巴は目の前の光景を、腰に手を当てて見下ろし溜息を吐いた。重く不満を滲ませるそれに、後ろでそわそわとしている生徒会役員である男子生徒が小さく息を飲む。
年末に引き継ぎを済ませ、生徒会長を引退した巴だが、何故か年が明けて三学期が始まってからも、こうして助けをも止められてしまう。これぐらいのこと、自分たちで対処しなさい、と咎めても「俺たちには出来ません」と言い張られていまい、いつもこちらが折れる羽目になってしまう。
「仲がいいね」
巴の横で同じ光景を見ている弥紀が小さく微笑んだ。
「弥紀……、笑い事じゃないのよ」
巴は再び溜息を吐いた。加えて頭痛までしてくる。午後からの授業で小テストがあるのに、これでは実力が奮えないではないか。
しかし弥紀はのんびりした口調で「でも、とっても気持ちよさそうだよ」と言った。
「何だか、子犬が身を寄せあって寝ているみたい」
「……本当にそうだったらいいんだけど」
巴は目の前でのんきに寝ている男二人を見た。
七代と燈治が、複数に見られているとも知らず、ぐっすり寝ている。ぴったりと身体をくっつけあい、燈治の腕を七代が枕代わりにして。
二人ともとても幸せそうに寝息を立てている。
これを発見したのは後ろで右往左往している生徒会役員だった。起こそうにも、相手は学園で注目の的になっている男二人。加えて燈治は七代の邪魔をする存在は誰であろうが、睨みつけて威嚇する。凶暴な獣のような目に射竦められてしまうだろう恐怖に腰が引け、こうして巴に連絡してしまった。
「全く……あたしはもう生徒会引退したのに……、この馬鹿二人のせいで」
忌々しく二人を見下ろす巴に「でも頼ってもらえるのって、信頼されている証拠なんじゃないかな。巴はすごく立派に生徒会長を務めあげたんだから」と弥紀が言った。
「もうすぐ卒業だし、もうちょっとしっかりしてほしいわね。……でも、コイツ等相手じゃ仕方ない、か」
七代も燈治も一筋縄じゃ行かない人物だ。自分でさえ時たま言いくるめられるのに、二人が寝ているだけの状態でおろおろするようでは、まず戦う前から負けてしまうだろう。

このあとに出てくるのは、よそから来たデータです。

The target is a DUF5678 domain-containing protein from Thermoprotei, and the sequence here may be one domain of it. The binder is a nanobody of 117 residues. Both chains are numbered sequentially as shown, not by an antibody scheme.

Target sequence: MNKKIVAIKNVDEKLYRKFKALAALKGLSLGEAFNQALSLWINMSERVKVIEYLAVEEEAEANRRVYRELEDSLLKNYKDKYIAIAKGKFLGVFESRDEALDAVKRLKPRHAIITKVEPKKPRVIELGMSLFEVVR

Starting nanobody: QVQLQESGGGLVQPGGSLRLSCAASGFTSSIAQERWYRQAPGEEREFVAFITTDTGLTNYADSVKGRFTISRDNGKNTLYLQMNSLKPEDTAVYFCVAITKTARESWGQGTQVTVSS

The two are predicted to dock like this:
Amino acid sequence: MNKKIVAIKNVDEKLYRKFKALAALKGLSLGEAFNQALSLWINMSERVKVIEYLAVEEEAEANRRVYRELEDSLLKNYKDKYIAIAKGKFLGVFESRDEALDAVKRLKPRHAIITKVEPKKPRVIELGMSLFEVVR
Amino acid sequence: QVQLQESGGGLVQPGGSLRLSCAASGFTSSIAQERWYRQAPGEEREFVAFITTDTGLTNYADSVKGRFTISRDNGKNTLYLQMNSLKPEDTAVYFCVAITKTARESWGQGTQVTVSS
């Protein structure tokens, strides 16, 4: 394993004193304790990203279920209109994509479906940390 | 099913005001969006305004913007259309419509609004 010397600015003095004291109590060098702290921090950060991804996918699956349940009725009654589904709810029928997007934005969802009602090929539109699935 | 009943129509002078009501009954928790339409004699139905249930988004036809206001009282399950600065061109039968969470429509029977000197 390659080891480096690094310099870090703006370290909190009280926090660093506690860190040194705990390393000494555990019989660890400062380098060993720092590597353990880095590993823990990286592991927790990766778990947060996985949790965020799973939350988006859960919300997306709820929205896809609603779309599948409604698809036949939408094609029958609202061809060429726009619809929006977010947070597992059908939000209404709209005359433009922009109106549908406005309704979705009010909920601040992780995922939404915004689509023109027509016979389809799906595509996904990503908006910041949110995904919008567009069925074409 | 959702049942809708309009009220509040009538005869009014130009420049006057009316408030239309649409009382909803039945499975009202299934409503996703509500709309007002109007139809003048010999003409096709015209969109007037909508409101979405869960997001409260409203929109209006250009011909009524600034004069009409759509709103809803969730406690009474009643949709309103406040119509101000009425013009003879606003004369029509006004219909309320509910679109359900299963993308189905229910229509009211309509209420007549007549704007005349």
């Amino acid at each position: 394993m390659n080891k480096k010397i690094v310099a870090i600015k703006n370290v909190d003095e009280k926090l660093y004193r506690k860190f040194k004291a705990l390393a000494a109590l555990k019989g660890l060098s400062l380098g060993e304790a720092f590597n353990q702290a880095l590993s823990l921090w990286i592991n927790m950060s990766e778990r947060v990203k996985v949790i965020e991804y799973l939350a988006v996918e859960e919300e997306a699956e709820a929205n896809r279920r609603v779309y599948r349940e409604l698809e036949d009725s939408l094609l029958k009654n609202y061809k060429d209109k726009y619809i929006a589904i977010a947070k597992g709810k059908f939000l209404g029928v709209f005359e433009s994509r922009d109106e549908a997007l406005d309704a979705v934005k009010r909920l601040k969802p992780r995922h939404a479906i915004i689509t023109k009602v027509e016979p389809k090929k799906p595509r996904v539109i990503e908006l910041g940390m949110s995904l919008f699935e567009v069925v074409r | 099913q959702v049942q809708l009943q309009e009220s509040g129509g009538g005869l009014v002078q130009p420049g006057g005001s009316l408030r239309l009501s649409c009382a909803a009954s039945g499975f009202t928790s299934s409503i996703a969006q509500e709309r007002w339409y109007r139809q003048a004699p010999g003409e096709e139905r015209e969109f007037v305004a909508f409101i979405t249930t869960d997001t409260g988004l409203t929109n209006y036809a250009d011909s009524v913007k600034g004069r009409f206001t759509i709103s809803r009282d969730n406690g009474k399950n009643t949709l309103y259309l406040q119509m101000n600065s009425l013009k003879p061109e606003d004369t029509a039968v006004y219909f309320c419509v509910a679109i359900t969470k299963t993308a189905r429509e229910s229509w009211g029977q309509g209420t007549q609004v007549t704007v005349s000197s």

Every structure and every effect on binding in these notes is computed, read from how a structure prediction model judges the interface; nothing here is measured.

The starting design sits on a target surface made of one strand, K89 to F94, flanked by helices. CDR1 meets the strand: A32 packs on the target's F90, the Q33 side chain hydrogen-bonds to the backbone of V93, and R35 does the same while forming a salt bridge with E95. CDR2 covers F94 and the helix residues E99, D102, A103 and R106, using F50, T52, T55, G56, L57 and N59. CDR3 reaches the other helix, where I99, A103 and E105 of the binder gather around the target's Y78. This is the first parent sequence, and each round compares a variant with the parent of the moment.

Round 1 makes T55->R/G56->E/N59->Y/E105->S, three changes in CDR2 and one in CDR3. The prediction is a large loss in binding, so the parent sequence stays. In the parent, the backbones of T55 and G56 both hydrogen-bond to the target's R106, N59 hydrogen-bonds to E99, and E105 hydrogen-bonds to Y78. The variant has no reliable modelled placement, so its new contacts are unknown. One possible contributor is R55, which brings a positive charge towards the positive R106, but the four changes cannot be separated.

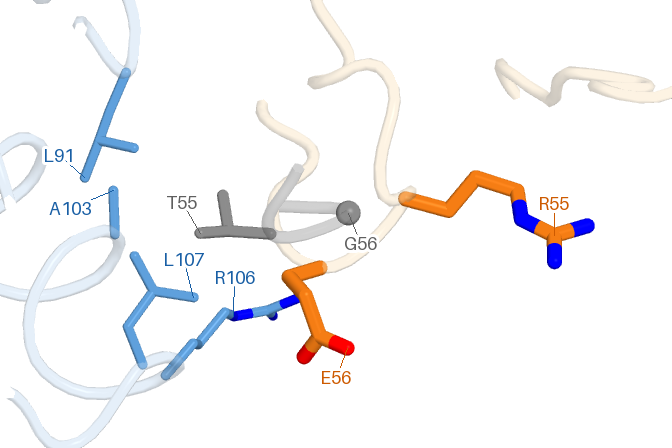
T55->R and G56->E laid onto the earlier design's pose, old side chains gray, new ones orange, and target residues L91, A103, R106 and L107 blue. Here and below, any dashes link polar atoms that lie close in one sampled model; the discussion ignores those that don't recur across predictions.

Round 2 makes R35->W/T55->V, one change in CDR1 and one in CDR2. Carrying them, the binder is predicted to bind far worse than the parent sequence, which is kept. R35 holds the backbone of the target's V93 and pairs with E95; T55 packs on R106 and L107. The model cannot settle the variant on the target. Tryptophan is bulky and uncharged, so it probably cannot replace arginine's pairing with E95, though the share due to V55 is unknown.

巴は制服のポケットから紐のついた呼び子を取り出した。
「弥紀。……そこのアンタも耳を塞いでなさい」
指示を出し、耳を塞ぐ弥紀たちを確認した巴は、大きく息を吸い、呼び子を口にくわえる。そして廊下の端までけたたましく鳴り響く笛の音に、寝ていた二人の驚く声が重なった。